The game, Valet Hustle, is an addictive puzzler with anime-style visuals that puts you in the shoes of valets who have to park and retrieve cars at nightclubs in New York and Tokyo. But there’s a social message as well—the two main characters in Valet Hustle are gay, and developer Factory Games makes no bones about the fact that it favors gay rights in general and equal marital rights for gays and lesbians in particular.
In Valet Hustle, you assume the role of Akira or Ren, who manage a restaurant’s valet services. “The back-story shows that both are regular people. They’re not stereotypes, they’re not clichés,” said Andrew Littlefield, co-founder and CEO of Factory Games. The goal with Valet Hustle, Littlefield adds, was to create characters “who aren’t dominated by their sexuality” but whose lives will develop through the game’s planned expansion packs. “Hopefully you’ll develop some sort of empathy for the characters.”
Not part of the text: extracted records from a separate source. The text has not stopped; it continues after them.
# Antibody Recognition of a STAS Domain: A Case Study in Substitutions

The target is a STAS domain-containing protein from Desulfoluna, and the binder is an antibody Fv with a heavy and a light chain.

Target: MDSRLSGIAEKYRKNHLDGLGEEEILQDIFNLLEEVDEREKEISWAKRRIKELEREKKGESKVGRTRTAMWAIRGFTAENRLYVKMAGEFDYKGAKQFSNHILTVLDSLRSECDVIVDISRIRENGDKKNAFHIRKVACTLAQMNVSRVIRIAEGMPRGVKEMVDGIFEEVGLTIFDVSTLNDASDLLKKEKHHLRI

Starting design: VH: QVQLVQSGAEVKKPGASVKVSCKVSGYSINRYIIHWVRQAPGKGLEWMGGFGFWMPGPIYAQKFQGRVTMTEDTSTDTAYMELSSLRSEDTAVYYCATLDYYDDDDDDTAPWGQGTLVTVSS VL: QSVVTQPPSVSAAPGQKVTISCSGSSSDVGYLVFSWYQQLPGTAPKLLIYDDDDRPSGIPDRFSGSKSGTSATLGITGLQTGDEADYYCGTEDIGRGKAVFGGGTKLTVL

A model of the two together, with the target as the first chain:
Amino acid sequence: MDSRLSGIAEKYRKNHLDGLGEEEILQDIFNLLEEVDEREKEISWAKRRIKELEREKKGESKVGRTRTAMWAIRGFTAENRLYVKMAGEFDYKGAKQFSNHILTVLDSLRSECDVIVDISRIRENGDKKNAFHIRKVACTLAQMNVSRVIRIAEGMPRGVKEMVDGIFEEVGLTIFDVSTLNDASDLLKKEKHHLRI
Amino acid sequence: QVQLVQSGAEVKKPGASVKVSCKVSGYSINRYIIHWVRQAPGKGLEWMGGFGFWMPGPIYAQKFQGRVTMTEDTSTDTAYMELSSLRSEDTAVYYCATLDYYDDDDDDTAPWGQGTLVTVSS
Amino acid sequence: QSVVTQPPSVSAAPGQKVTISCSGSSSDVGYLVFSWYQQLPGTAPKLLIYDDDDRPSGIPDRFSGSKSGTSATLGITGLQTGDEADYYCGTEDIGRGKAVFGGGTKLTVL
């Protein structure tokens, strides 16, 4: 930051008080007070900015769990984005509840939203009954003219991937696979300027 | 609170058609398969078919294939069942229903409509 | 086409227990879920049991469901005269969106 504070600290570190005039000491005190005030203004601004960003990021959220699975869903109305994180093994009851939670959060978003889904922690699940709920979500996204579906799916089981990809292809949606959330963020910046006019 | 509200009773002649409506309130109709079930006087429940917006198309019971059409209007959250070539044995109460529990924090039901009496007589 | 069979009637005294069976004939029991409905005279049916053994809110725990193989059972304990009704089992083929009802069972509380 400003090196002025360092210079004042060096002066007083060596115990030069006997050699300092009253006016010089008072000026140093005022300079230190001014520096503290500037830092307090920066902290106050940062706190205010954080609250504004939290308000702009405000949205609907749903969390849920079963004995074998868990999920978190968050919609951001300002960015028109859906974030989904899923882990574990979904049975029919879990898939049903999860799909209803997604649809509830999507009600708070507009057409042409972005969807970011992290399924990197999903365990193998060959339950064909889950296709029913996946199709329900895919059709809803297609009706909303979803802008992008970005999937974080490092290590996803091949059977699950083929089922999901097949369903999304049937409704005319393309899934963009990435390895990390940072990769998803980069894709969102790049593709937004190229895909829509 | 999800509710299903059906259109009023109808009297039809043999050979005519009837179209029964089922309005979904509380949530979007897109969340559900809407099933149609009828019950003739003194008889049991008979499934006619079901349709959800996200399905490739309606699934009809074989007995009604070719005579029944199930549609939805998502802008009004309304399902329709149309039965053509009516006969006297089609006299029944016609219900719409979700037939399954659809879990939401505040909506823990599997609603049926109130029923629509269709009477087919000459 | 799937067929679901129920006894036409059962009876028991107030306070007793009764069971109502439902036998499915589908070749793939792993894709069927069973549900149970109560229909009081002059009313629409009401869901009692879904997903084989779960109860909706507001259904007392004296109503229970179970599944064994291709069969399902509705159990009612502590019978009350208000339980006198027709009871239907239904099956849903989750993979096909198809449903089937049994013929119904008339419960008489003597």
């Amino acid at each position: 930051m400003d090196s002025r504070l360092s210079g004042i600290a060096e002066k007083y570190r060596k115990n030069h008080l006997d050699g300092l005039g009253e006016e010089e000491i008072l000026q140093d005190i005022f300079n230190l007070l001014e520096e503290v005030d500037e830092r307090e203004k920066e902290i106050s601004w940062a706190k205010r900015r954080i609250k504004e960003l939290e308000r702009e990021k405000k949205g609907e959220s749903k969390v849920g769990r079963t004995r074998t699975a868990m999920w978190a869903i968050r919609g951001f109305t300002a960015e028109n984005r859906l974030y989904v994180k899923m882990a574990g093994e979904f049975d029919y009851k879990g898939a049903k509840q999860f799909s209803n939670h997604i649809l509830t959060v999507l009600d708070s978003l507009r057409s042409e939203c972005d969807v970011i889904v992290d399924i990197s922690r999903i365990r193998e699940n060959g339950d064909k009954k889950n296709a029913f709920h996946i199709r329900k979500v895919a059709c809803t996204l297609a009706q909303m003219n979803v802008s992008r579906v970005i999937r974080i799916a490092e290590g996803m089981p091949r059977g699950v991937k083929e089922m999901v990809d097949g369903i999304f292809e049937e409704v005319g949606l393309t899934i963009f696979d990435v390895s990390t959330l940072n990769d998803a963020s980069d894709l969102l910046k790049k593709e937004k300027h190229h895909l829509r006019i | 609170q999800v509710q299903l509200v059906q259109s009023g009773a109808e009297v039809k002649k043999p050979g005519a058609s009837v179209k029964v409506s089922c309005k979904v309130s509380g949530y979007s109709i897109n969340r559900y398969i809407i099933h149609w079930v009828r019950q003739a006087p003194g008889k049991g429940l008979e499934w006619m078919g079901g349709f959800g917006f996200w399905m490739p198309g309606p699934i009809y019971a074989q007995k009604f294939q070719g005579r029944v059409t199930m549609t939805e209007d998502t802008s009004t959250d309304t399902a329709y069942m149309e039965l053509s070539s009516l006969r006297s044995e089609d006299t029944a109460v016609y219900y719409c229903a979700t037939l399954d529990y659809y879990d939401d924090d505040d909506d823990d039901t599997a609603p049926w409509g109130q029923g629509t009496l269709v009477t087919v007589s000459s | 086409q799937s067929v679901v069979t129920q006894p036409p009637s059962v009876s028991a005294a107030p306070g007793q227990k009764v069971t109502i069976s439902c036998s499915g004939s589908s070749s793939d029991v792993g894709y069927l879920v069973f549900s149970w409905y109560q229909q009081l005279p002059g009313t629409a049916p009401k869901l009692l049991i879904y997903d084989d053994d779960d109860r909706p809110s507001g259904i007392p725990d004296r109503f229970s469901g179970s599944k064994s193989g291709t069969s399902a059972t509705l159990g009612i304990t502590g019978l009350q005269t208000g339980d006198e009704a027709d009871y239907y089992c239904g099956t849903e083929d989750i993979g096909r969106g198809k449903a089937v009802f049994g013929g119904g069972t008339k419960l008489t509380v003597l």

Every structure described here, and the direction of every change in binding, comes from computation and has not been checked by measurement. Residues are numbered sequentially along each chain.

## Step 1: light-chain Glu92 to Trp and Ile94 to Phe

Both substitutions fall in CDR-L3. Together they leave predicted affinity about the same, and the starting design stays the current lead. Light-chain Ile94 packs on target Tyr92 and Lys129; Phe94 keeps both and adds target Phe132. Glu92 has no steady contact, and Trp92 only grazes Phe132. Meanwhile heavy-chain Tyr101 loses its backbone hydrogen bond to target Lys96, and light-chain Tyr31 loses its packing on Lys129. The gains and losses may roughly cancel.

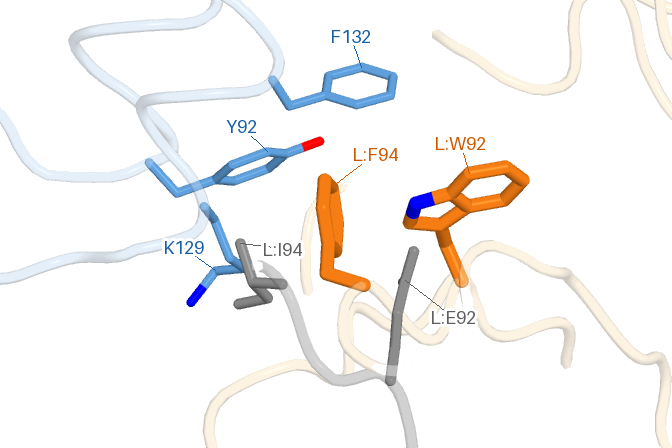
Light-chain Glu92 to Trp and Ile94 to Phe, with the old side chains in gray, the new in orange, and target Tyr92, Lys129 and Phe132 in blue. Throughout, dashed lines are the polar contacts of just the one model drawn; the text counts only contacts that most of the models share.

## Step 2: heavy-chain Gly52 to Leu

While Littlefield downplays the significance of the characters being gay, he also recognizes that gay rights is a controversial subject. There aren’t many games that deal with social issues, but Littlefield sees that changing. “Including social commentary in games is the same as including social commentary in a situation comedy,” he said. “I see no reason why [games] can’t be used as an agent just as TV and film have.”
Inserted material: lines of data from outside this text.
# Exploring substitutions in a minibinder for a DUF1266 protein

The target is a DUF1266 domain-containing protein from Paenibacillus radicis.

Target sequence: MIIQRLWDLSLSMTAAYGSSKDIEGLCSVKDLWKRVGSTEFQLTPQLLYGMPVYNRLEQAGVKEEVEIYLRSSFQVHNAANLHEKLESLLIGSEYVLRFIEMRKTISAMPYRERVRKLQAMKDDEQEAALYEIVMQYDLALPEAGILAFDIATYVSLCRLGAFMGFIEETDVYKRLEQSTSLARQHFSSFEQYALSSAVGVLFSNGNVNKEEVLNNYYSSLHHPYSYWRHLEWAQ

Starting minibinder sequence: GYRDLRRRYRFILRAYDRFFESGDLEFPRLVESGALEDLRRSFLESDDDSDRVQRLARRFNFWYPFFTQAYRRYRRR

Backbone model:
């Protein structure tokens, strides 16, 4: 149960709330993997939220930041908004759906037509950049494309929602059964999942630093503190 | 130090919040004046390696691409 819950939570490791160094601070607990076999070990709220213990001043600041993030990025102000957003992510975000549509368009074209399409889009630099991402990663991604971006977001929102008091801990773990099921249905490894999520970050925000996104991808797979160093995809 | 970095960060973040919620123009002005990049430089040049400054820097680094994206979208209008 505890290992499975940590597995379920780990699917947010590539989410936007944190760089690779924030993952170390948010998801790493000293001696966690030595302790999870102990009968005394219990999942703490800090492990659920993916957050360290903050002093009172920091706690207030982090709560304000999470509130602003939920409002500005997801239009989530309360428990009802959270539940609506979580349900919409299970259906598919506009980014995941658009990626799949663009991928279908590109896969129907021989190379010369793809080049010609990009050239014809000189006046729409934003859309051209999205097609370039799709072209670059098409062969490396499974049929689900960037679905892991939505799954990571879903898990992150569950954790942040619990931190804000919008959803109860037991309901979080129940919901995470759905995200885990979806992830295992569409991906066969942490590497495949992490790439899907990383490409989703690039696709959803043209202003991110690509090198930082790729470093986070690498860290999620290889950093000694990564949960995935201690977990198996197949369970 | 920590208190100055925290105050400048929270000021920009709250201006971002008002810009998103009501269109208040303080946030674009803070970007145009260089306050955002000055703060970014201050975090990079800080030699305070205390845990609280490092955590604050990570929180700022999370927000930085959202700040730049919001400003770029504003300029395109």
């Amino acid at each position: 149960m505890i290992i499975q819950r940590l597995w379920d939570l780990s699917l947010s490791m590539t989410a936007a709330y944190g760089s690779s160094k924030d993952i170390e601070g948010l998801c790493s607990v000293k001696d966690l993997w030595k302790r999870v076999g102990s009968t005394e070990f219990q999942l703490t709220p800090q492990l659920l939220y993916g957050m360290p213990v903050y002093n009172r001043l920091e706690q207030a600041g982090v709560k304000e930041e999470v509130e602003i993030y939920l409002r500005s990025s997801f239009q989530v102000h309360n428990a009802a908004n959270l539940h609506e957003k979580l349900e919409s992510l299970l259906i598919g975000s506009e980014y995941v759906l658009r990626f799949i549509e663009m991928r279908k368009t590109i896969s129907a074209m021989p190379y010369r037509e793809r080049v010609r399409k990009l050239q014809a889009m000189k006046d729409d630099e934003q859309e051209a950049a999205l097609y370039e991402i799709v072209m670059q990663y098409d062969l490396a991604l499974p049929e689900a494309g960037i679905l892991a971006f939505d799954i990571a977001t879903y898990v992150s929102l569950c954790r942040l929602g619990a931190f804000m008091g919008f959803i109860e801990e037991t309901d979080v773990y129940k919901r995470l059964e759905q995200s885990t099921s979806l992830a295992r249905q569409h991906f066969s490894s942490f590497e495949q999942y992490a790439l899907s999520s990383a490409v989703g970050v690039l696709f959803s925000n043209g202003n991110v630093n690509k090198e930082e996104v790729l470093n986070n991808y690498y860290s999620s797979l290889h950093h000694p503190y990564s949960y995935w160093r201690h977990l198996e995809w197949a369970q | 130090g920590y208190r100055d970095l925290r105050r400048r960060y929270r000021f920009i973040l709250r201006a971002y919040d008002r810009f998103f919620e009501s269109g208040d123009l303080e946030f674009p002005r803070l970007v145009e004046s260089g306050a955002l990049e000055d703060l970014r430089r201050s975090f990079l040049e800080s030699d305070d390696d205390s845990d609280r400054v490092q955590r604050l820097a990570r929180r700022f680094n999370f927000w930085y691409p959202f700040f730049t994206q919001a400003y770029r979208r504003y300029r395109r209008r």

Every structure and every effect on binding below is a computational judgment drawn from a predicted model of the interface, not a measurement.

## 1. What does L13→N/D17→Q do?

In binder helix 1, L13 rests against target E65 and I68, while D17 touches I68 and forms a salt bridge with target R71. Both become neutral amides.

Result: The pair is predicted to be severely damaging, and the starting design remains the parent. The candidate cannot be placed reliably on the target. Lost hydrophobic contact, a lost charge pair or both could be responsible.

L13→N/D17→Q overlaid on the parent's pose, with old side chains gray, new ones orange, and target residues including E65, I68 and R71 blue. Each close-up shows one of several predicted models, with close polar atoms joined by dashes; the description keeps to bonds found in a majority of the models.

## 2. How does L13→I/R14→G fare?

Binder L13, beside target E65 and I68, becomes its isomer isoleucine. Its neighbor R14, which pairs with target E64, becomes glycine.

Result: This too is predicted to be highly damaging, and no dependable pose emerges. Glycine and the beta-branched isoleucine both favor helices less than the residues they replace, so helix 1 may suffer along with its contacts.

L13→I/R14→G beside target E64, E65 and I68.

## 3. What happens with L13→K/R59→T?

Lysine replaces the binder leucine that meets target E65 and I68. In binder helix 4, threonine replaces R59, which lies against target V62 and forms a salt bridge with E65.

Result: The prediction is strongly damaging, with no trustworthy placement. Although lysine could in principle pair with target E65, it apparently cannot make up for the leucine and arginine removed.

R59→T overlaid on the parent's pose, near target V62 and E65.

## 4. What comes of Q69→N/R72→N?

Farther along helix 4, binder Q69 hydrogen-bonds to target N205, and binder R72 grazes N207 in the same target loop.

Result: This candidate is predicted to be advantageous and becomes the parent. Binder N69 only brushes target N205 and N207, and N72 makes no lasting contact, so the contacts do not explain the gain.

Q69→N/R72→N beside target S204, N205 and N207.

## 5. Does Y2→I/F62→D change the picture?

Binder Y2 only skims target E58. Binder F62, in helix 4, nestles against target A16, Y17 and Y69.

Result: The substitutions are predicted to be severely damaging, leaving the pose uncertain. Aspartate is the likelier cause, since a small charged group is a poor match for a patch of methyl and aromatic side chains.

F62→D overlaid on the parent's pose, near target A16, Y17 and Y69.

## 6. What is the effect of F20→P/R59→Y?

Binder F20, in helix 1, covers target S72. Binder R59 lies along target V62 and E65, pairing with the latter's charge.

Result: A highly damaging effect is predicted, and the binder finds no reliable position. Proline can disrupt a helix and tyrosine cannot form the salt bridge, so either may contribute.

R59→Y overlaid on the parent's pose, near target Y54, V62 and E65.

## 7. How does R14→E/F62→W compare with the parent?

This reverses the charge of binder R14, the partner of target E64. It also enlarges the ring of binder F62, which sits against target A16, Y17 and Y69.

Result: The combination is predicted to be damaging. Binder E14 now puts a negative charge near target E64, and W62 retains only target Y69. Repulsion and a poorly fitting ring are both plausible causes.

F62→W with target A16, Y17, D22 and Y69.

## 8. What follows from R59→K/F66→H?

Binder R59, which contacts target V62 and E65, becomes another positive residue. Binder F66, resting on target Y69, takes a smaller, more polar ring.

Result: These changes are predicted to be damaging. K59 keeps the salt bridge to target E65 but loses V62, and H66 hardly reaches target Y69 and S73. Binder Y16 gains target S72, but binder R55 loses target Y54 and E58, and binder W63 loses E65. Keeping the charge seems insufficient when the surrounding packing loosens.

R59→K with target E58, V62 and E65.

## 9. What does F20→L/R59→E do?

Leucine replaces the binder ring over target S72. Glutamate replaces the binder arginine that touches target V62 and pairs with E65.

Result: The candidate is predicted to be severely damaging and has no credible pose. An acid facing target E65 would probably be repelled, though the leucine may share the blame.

The object of Valet Hustle is to handle the cars of incoming customers while at the same time fetching the cars of departing patrons. You’ll have to “double and triple park strategically” or you’ll lose customer service points or cash, according to Littlefield.
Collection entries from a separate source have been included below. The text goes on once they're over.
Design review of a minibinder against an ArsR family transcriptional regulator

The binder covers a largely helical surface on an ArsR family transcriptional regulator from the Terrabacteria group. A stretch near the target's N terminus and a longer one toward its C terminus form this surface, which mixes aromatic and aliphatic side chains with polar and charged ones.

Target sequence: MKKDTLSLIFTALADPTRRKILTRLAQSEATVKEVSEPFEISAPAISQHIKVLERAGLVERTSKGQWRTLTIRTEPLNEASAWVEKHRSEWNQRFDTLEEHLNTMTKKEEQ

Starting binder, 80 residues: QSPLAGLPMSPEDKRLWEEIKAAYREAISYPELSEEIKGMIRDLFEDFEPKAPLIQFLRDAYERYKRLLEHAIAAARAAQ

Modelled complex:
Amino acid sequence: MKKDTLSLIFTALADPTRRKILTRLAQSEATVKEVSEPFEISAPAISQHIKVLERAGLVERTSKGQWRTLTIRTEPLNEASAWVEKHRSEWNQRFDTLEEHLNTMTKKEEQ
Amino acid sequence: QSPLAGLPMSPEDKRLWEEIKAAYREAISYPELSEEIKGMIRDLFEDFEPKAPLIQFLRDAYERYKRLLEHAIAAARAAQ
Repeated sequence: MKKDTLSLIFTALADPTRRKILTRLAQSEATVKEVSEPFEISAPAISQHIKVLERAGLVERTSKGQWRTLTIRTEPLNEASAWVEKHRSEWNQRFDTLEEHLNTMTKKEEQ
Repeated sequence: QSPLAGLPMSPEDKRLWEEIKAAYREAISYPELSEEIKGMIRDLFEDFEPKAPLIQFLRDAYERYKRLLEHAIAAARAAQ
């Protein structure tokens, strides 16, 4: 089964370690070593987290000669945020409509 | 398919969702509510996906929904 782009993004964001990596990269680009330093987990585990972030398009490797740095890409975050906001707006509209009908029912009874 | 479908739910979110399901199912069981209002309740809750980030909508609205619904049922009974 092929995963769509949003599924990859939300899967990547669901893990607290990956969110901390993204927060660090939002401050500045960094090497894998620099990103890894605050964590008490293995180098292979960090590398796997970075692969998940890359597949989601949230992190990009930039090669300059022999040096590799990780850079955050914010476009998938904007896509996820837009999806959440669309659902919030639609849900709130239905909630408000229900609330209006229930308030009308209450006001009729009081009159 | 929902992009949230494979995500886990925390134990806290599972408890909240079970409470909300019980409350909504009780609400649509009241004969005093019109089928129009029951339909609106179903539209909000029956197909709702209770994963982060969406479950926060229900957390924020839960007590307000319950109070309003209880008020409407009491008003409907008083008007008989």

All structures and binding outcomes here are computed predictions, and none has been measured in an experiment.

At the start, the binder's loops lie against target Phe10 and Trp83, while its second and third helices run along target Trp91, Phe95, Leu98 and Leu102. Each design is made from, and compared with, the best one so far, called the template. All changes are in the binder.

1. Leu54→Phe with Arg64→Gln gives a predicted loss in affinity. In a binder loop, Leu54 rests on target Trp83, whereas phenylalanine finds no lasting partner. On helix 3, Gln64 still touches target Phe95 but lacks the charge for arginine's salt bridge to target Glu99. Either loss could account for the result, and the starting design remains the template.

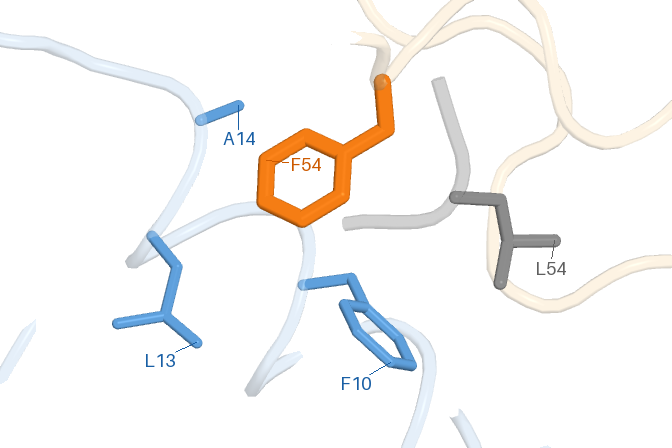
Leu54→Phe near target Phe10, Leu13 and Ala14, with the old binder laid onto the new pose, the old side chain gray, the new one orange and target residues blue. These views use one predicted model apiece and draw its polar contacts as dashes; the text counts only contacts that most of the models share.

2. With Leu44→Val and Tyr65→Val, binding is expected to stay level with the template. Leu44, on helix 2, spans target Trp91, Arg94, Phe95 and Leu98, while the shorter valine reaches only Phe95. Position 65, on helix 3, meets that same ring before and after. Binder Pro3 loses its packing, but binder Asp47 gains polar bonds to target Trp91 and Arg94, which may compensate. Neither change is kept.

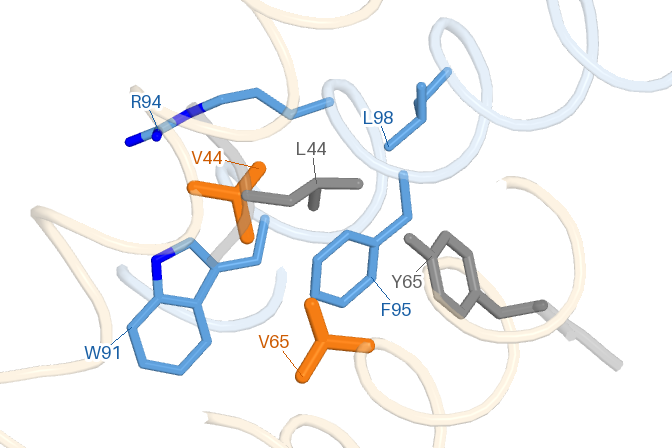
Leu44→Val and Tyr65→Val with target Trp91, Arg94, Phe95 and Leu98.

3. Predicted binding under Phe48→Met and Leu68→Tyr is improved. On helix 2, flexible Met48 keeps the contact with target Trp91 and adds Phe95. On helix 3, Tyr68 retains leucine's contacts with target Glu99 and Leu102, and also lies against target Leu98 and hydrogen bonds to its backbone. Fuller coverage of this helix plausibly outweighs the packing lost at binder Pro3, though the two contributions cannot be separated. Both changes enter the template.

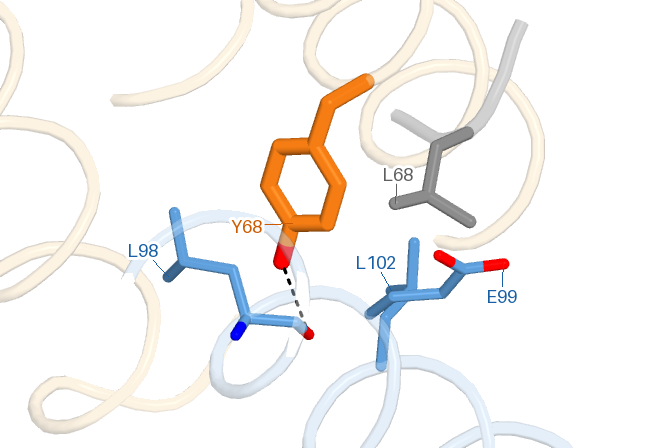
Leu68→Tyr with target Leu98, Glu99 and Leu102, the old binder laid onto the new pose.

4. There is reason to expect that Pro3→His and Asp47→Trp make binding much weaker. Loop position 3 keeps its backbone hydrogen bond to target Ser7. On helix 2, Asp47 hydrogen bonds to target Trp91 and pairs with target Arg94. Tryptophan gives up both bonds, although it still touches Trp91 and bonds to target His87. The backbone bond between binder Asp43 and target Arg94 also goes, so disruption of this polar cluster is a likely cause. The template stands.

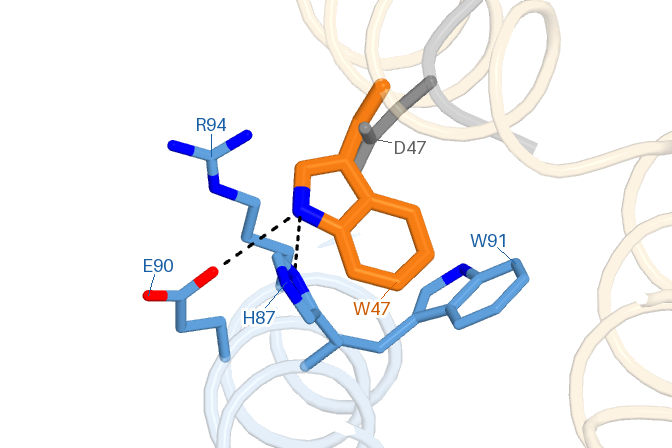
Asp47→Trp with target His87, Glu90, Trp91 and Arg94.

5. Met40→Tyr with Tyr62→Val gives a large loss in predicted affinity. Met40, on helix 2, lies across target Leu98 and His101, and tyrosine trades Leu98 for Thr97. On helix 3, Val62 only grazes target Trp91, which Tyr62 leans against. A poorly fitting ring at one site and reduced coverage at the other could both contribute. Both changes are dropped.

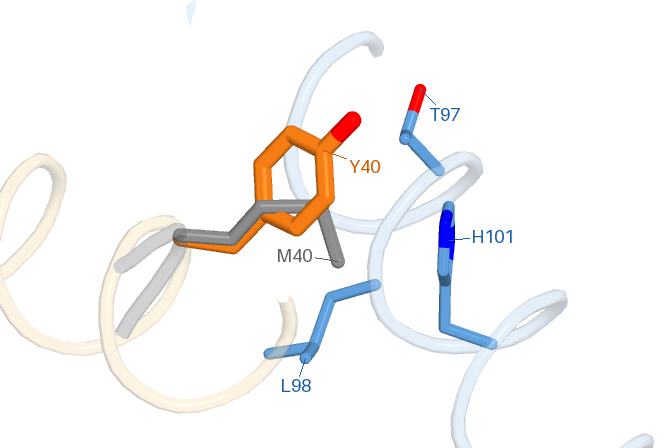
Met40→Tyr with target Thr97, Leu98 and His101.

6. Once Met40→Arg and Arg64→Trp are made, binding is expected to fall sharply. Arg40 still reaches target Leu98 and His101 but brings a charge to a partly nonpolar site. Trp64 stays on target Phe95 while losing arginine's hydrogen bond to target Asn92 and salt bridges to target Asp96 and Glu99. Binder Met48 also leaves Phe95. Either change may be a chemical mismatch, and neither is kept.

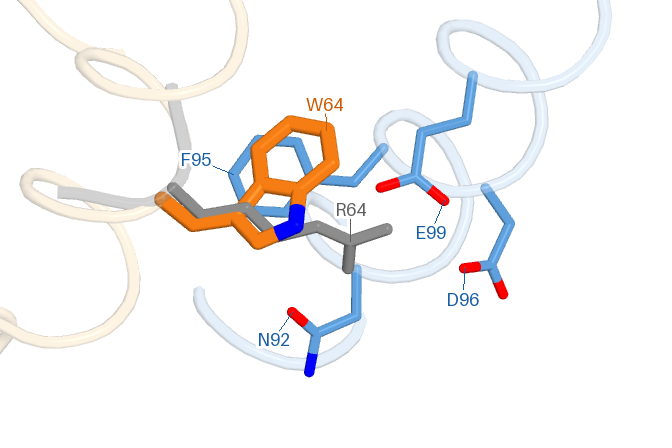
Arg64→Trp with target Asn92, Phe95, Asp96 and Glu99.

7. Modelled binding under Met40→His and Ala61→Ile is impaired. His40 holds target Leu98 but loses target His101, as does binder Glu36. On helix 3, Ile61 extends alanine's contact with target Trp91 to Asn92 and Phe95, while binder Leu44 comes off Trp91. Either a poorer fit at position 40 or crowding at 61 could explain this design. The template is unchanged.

While the game will likely grab headlines because of its social message, Littlefield ultimately believes the gameplay stands on its own. “My chief engineer is way prouder of the gameplay [than the story and characters]…even my wife enjoys the game,” said Littlefield. The game will run on all versions of the iPhone and iPod touch but still hopes to offer “shading and lighting that we haven’t seen on the iPhone yet.”
Littlefield believes that his gaming company is “trying to develop games that push the boundaries of characters and…stories.” To that end, the press release announcing Valet Hustle criticizes Proposition 8, the ballot initiative passed by California voters in 2008 that outlawed gay marriage. And Factory Games says it will donate a portion of the proceeds from the sale of Valet Hustle to the Human Rights Campaign.
While the politics of the game will grab the headlines, ultimately it’s the gameplay that will draw people to come back for the four planned expansion packs. Combining time management with organization skills in a Tetris-like parking lot, Valet Hustle looks to be a challenging (and addicting) iPhone puzzle title.